## How to complete this task
The text of every record, exactly as given and with no pictures, should be your output.

## The records
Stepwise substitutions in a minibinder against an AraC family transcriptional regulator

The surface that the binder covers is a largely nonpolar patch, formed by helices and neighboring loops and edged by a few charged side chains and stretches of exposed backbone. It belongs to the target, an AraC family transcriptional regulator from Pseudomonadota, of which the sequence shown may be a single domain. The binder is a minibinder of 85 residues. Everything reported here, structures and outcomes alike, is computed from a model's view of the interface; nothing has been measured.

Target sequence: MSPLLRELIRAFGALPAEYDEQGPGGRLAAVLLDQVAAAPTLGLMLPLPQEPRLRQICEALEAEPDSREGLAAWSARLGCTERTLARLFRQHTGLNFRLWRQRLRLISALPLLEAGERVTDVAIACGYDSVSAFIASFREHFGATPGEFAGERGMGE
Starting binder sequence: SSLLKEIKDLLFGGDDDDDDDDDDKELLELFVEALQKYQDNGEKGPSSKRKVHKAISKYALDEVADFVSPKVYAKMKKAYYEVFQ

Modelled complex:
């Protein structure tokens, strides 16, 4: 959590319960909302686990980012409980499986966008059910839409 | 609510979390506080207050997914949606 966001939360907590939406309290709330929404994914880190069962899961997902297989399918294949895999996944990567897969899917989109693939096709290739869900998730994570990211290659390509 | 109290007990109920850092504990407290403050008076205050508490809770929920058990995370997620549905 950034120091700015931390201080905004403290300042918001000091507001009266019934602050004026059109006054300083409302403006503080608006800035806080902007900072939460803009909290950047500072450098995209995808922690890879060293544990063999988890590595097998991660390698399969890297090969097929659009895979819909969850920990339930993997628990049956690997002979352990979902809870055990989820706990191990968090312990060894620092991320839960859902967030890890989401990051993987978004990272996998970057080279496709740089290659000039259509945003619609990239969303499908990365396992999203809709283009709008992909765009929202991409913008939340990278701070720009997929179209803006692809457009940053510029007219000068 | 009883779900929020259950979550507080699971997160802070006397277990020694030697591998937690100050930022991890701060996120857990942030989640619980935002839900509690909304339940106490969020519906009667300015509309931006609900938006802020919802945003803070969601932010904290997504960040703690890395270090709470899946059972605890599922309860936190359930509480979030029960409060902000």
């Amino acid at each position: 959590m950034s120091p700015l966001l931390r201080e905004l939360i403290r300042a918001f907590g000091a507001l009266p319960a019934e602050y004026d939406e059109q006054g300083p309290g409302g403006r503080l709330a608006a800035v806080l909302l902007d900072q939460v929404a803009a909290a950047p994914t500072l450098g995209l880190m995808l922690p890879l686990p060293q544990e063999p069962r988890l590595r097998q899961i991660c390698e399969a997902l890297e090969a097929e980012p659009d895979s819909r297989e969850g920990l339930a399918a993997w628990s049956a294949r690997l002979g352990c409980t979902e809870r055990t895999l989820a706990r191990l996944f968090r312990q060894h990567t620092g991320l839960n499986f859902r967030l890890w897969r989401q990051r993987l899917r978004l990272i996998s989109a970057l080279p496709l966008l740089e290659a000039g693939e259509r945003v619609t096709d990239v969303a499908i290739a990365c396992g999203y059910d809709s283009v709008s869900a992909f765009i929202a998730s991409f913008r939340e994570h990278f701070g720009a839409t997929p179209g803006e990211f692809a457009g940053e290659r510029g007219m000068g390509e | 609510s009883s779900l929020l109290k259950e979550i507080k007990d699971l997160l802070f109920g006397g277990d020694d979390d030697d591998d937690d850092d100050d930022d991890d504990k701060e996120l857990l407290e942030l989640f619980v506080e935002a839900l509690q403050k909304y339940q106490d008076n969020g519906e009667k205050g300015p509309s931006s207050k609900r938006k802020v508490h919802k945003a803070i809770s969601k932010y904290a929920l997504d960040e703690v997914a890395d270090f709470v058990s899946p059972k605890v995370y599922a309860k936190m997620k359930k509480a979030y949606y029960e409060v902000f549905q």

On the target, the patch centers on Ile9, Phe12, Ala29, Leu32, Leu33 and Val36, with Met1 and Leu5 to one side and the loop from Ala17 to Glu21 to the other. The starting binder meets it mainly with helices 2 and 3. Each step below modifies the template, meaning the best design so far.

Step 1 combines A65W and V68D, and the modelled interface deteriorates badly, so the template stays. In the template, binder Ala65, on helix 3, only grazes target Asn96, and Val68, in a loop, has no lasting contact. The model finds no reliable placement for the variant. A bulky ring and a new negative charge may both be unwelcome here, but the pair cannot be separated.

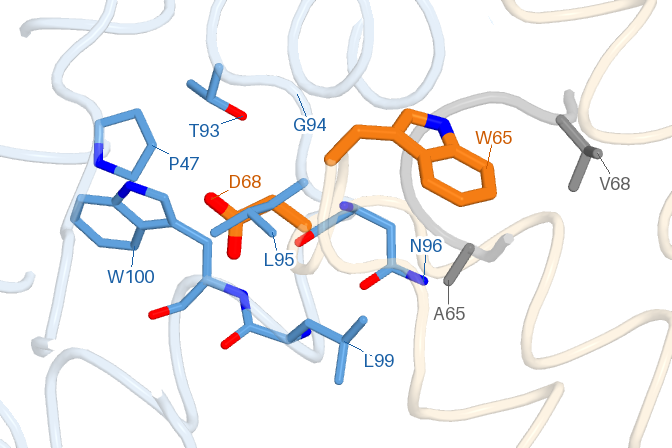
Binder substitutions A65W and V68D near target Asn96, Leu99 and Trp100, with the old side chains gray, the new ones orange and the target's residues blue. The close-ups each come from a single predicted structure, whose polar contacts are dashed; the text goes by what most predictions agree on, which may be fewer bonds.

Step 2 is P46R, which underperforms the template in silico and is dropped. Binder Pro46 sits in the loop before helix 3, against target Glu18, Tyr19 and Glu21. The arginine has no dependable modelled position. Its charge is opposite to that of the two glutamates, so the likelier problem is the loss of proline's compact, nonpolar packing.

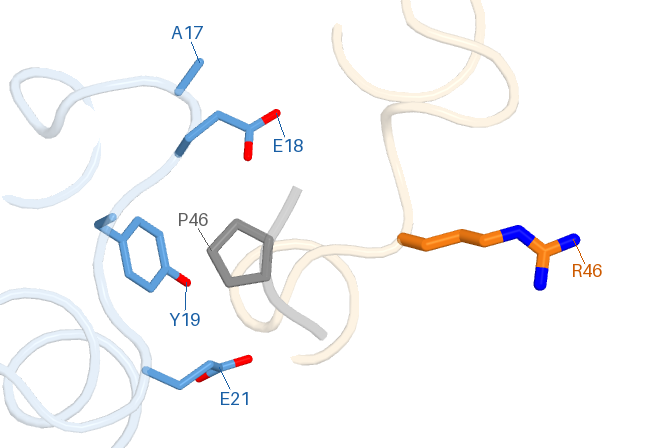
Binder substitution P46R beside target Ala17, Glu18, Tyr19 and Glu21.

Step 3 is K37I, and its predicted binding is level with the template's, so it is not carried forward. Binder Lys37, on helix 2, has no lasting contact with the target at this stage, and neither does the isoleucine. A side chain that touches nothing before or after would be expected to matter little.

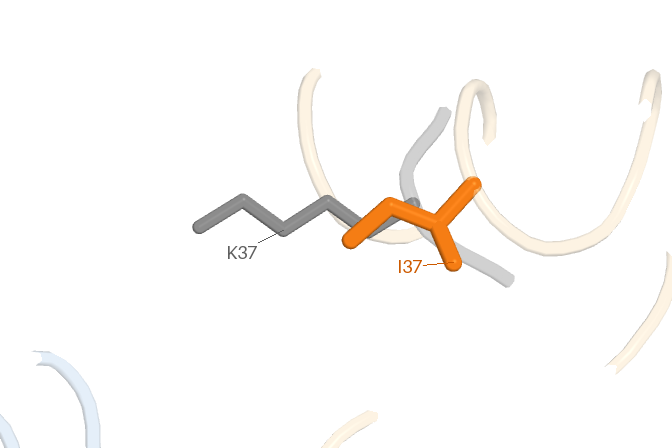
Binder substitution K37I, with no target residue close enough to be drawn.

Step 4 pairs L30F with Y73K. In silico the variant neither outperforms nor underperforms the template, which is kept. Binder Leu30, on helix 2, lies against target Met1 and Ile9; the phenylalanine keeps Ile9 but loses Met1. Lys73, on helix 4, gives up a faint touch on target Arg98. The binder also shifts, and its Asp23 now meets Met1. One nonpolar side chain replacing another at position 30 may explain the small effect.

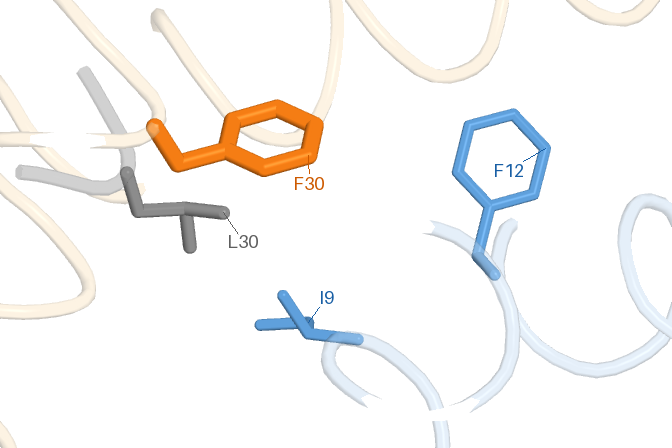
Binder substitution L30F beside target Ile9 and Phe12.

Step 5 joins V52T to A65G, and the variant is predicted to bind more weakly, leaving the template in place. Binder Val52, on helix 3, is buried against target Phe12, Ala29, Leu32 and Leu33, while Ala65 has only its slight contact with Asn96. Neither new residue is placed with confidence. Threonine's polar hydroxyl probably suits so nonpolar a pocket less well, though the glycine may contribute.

## Answer to the problem
Stepwise substitutions in a minibinder against an AraC family transcriptional regulator

The surface that the binder covers is a largely nonpolar patch, formed by helices and neighboring loops and edged by a few charged side chains and stretches of exposed backbone. It belongs to the target, an AraC family transcriptional regulator from Pseudomonadota, of which the sequence shown may be a single domain. The binder is a minibinder of 85 residues. Everything reported here, structures and outcomes alike, is computed from a model's view of the interface; nothing has been measured.

Target sequence: MSPLLRELIRAFGALPAEYDEQGPGGRLAAVLLDQVAAAPTLGLMLPLPQEPRLRQICEALEAEPDSREGLAAWSARLGCTERTLARLFRQHTGLNFRLWRQRLRLISALPLLEAGERVTDVAIACGYDSVSAFIASFREHFGATPGEFAGERGMGE
Starting binder sequence: SSLLKEIKDLLFGGDDDDDDDDDDKELLELFVEALQKYQDNGEKGPSSKRKVHKAISKYALDEVADFVSPKVYAKMKKAYYEVFQ

Modelled complex:
């Protein structure tokens, strides 16, 4: 959590319960909302686990980012409980499986966008059910839409 | 609510979390506080207050997914949606 966001939360907590939406309290709330929404994914880190069962899961997902297989399918294949895999996944990567897969899917989109693939096709290739869900998730994570990211290659390509 | 109290007990109920850092504990407290403050008076205050508490809770929920058990995370997620549905 950034120091700015931390201080905004403290300042918001000091507001009266019934602050004026059109006054300083409302403006503080608006800035806080902007900072939460803009909290950047500072450098995209995808922690890879060293544990063999988890590595097998991660390698399969890297090969097929659009895979819909969850920990339930993997628990049956690997002979352990979902809870055990989820706990191990968090312990060894620092991320839960859902967030890890989401990051993987978004990272996998970057080279496709740089290659000039259509945003619609990239969303499908990365396992999203809709283009709008992909765009929202991409913008939340990278701070720009997929179209803006692809457009940053510029007219000068 | 009883779900929020259950979550507080699971997160802070006397277990020694030697591998937690100050930022991890701060996120857990942030989640619980935002839900509690909304339940106490969020519906009667300015509309931006609900938006802020919802945003803070969601932010904290997504960040703690890395270090709470899946059972605890599922309860936190359930509480979030029960409060902000």
């Amino acid at each position: 959590m950034s120091p700015l966001l931390r201080e905004l939360i403290r300042a918001f907590g000091a507001l009266p319960a019934e602050y004026d939406e059109q006054g300083p309290g409302g403006r503080l709330a608006a800035v806080l909302l902007d900072q939460v929404a803009a909290a950047p994914t500072l450098g995209l880190m995808l922690p890879l686990p060293q544990e063999p069962r988890l590595r097998q899961i991660c390698e399969a997902l890297e090969a097929e980012p659009d895979s819909r297989e969850g920990l339930a399918a993997w628990s049956a294949r690997l002979g352990c409980t979902e809870r055990t895999l989820a706990r191990l996944f968090r312990q060894h990567t620092g991320l839960n499986f859902r967030l890890w897969r989401q990051r993987l899917r978004l990272i996998s989109a970057l080279p496709l966008l740089e290659a000039g693939e259509r945003v619609t096709d990239v969303a499908i290739a990365c396992g999203y059910d809709s283009v709008s869900a992909f765009i929202a998730s991409f913008r939340e994570h990278f701070g720009a839409t997929p179209g803006e990211f692809a457009g940053e290659r510029g007219m000068g390509e | 609510s009883s779900l929020l109290k259950e979550i507080k007990d699971l997160l802070f109920g006397g277990d020694d979390d030697d591998d937690d850092d100050d930022d991890d504990k701060e996120l857990l407290e942030l989640f619980v506080e935002a839900l509690q403050k909304y339940q106490d008076n969020g519906e009667k205050g300015p509309s931006s207050k609900r938006k802020v508490h919802k945003a803070i809770s969601k932010y904290a929920l997504d960040e703690v997914a890395d270090f709470v058990s899946p059972k605890v995370y599922a309860k936190m997620k359930k509480a979030y949606y029960e409060v902000f549905q």

On the target, the patch centers on Ile9, Phe12, Ala29, Leu32, Leu33 and Val36, with Met1 and Leu5 to one side and the loop from Ala17 to Glu21 to the other. The starting binder meets it mainly with helices 2 and 3. Each step below modifies the template, meaning the best design so far.

Step 1 combines A65W and V68D, and the modelled interface deteriorates badly, so the template stays. In the template, binder Ala65, on helix 3, only grazes target Asn96, and Val68, in a loop, has no lasting contact. The model finds no reliable placement for the variant. A bulky ring and a new negative charge may both be unwelcome here, but the pair cannot be separated.

Binder substitutions A65W and V68D near target Asn96, Leu99 and Trp100, with the old side chains gray, the new ones orange and the target's residues blue. The close-ups each come from a single predicted structure, whose polar contacts are dashed; the text goes by what most predictions agree on, which may be fewer bonds.

Step 2 is P46R, which underperforms the template in silico and is dropped. Binder Pro46 sits in the loop before helix 3, against target Glu18, Tyr19 and Glu21. The arginine has no dependable modelled position. Its charge is opposite to that of the two glutamates, so the likelier problem is the loss of proline's compact, nonpolar packing.

Binder substitution P46R beside target Ala17, Glu18, Tyr19 and Glu21.

Step 3 is K37I, and its predicted binding is level with the template's, so it is not carried forward. Binder Lys37, on helix 2, has no lasting contact with the target at this stage, and neither does the isoleucine. A side chain that touches nothing before or after would be expected to matter little.

Binder substitution K37I, with no target residue close enough to be drawn.

Step 4 pairs L30F with Y73K. In silico the variant neither outperforms nor underperforms the template, which is kept. Binder Leu30, on helix 2, lies against target Met1 and Ile9; the phenylalanine keeps Ile9 but loses Met1. Lys73, on helix 4, gives up a faint touch on target Arg98. The binder also shifts, and its Asp23 now meets Met1. One nonpolar side chain replacing another at position 30 may explain the small effect.

Binder substitution L30F beside target Ile9 and Phe12.

Step 5 joins V52T to A65G, and the variant is predicted to bind more weakly, leaving the template in place. Binder Val52, on helix 3, is buried against target Phe12, Ala29, Leu32 and Leu33, while Ala65 has only its slight contact with Asn96. Neither new residue is placed with confidence. Threonine's polar hydroxyl probably suits so nonpolar a pocket less well, though the glycine may contribute.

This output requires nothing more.